Heute ist ein Kühlschrank in jedem Haushalt obligatorisch. Lebensmittel in größerem Umfang einzukaufen ist für die Wenigsten eine Option. Der Einkauf im nahen Supermarkt gehört für die Rentner zum täglichen Alltag. Beim Bezahlen an der Supermarktkassa kommen die Pensionistinnen von den nahen Wohnblocks in Völkendorf an ihre physischen und psychischen Grenzen. Ein ungleiches Paar, der junge Mann an der Kassa welcher im Rekord Tempo die Waren über den Scanner zieht und die Pensionistin, welche sich Mühe gibt die Waren in der Einkaufstasche zu verstauen. Diese ungleiche Situation wiederholt sich stündlich. Kaum jemand macht sich darüber Gedanken, schaffen die Pensionistinnen diese Beschleunigung oder sollte es für Pensionisten eigene Kassenstellen geben? Die Möglichkeit in Ruhe die Lebensmittel in den Beutel am Rollator zu geben. Die Rentner sind erleichtert, wenn sie mit dem Rollator den Supermarkt in Richtung Wohnblocks verlassen können.

kassensprint

Die Bezahlung wird in den Baumärkten weiter beschleunigt, indem der Kunde die gekauften Waren selbst scannt und bezahlt. Geht es nach den Wünschen der Konzernleitung wird die Kassiererin alsbald überflüssig sein. In Zukunft soll der Kunde durch die Baumärkte streifen, sich die Ware in den einzelnen Abteilungen zusammenklauben und die Bezahlung selbst vornehmen.

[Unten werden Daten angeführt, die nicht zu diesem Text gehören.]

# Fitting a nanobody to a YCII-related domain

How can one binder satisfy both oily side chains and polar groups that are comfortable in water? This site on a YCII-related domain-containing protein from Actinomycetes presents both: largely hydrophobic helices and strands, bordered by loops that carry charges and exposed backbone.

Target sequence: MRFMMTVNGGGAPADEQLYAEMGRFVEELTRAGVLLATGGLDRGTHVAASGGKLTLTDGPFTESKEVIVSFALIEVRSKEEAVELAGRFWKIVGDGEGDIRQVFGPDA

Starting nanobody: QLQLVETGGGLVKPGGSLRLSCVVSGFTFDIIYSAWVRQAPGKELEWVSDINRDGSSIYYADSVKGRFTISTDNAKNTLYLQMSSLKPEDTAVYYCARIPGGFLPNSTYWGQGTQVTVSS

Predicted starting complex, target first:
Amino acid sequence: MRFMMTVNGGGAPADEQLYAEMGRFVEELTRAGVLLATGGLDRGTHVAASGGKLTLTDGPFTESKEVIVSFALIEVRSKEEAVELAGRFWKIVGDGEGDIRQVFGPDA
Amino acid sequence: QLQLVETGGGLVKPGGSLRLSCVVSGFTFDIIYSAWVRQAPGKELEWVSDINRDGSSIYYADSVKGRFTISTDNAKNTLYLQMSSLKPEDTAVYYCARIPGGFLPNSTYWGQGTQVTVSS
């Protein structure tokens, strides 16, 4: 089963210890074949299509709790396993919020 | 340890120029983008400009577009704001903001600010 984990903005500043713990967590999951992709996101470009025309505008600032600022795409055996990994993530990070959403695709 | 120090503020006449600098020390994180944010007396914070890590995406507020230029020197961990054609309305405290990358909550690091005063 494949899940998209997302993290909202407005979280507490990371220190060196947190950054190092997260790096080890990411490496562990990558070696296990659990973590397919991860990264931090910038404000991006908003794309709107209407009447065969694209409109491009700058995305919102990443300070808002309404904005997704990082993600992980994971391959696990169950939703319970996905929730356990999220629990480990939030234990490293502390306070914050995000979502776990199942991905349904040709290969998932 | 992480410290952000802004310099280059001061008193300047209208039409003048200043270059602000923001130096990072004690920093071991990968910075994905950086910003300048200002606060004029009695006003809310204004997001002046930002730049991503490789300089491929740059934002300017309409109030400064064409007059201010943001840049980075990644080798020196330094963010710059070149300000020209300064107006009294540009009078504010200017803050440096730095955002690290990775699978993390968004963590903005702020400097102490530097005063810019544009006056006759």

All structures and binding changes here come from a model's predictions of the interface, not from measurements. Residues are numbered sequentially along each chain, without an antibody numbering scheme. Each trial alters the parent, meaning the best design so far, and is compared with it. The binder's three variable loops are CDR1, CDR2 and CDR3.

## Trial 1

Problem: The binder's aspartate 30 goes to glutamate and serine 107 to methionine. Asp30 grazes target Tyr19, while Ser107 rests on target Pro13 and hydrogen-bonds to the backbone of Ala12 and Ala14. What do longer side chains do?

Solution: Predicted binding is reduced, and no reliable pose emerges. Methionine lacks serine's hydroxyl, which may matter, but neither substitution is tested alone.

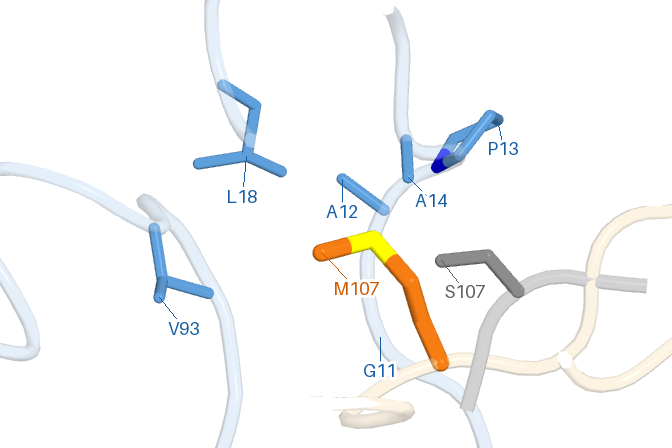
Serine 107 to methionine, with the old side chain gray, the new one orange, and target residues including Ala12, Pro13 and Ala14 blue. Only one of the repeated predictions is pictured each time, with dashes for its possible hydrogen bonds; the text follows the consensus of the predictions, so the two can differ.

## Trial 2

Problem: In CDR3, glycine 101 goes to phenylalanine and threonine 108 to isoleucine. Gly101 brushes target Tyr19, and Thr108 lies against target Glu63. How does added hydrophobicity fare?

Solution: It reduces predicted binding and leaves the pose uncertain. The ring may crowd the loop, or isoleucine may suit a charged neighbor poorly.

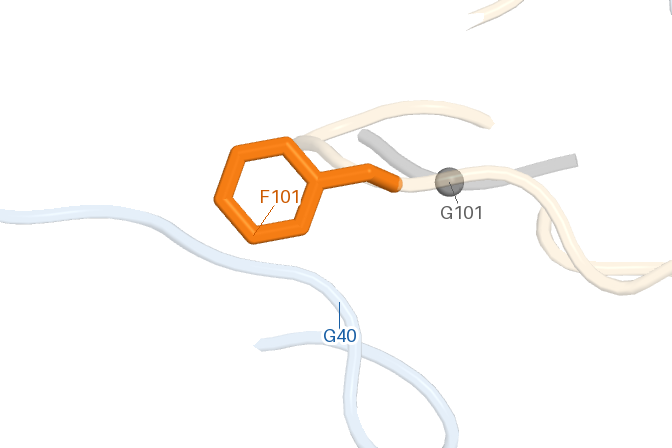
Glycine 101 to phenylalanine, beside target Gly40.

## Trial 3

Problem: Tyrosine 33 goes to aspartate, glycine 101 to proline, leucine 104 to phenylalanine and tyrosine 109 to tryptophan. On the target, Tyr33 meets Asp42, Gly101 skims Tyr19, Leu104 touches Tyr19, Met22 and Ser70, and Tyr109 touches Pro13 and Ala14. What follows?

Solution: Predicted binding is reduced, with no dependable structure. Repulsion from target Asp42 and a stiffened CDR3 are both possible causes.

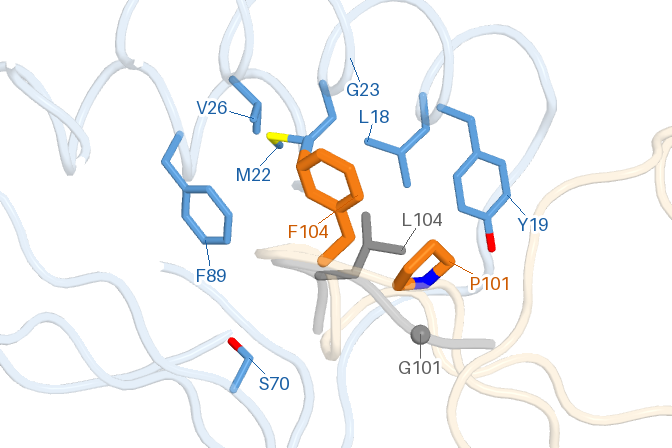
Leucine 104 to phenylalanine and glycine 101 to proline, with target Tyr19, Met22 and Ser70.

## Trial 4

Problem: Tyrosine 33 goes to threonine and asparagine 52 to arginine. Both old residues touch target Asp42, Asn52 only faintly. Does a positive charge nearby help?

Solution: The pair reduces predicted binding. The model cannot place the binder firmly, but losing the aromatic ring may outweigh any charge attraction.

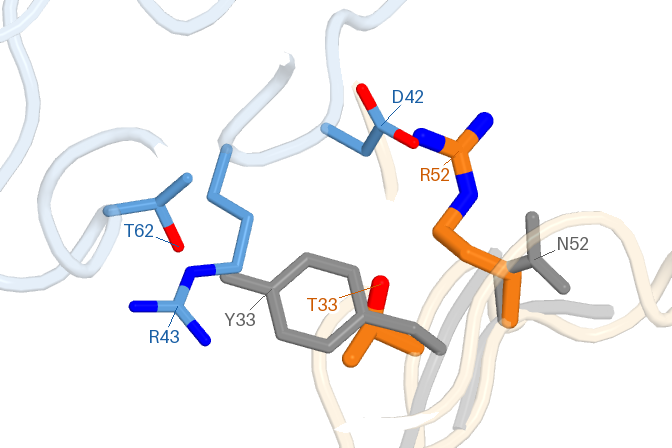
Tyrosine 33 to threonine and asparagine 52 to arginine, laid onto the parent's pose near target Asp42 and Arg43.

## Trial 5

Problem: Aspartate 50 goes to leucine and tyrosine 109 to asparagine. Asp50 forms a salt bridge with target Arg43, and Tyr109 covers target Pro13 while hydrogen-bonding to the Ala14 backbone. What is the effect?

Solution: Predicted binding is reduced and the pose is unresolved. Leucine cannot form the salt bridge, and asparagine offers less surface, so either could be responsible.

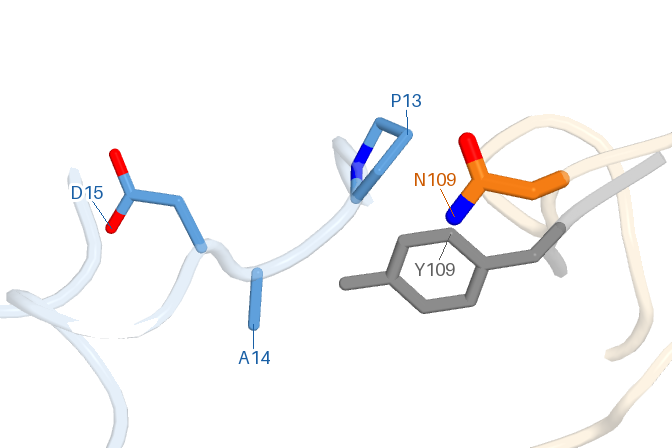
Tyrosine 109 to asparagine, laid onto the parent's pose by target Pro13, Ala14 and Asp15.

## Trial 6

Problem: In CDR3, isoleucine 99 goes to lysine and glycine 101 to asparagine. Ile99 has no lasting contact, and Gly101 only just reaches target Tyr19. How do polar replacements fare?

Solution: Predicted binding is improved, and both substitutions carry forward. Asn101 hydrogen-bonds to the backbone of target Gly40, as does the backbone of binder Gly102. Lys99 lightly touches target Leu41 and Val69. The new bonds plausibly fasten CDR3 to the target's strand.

Meine Beobachtung bei der Abfertigung an den Supermarkt- Möbelmarkt- und Baumarktkassen ist, dass bei dem Kassenpersonal jedes Gespür für den Wert der Waren verloren gegangen ist. Die Kassiertätigkeit erstreckt sich darauf blitzschnell zu erkennen, wo sich der Strichcode befindet und wie man diesen artgerecht über den Scanner zieht. Ob der Preis dem Produkt entspricht, entzieht sich der Wahrnehmung des Kassierers, alles muss schnell gehen. Mit körperlichem Einsatz wird an der Abarbeitung eines Einkaufes gearbeitet. Mit dem ersten Artikel wird der Kassensprint eröffnet und der zumeist junge Kassierer wendet keinen Blick mehr vom Zubringerband. Erst wenn der letzte Artikel von meinem Einkauf gescannt war, richtet sich der junge Mann auf und sagt: € 78, 80 in Bar oder mit Karte. Alle Waren befinden sich auf dem Staatsgebiet des Kunden. Die ältere Generation ist zumeist ob des Andrangs hereinstürmender Ware auf ihr Staatsgebiet überfordert. Ein geregeltes und geruhsames Einpacken in die mitgebrachte Einkaufstasche ist nicht möglich. Im besten Fall schafft man es bevor der nächst Kunde drankommt, zeitgerecht alles im Einkaufs- Waggerl anzuhäufen. Aus Mitleid kommt es manches Mal dazu, dass der nächste Kunde mithilft die Butter, die Marmelade, den Käse und den Salat in die Einkaufstasche hineinzustopfen.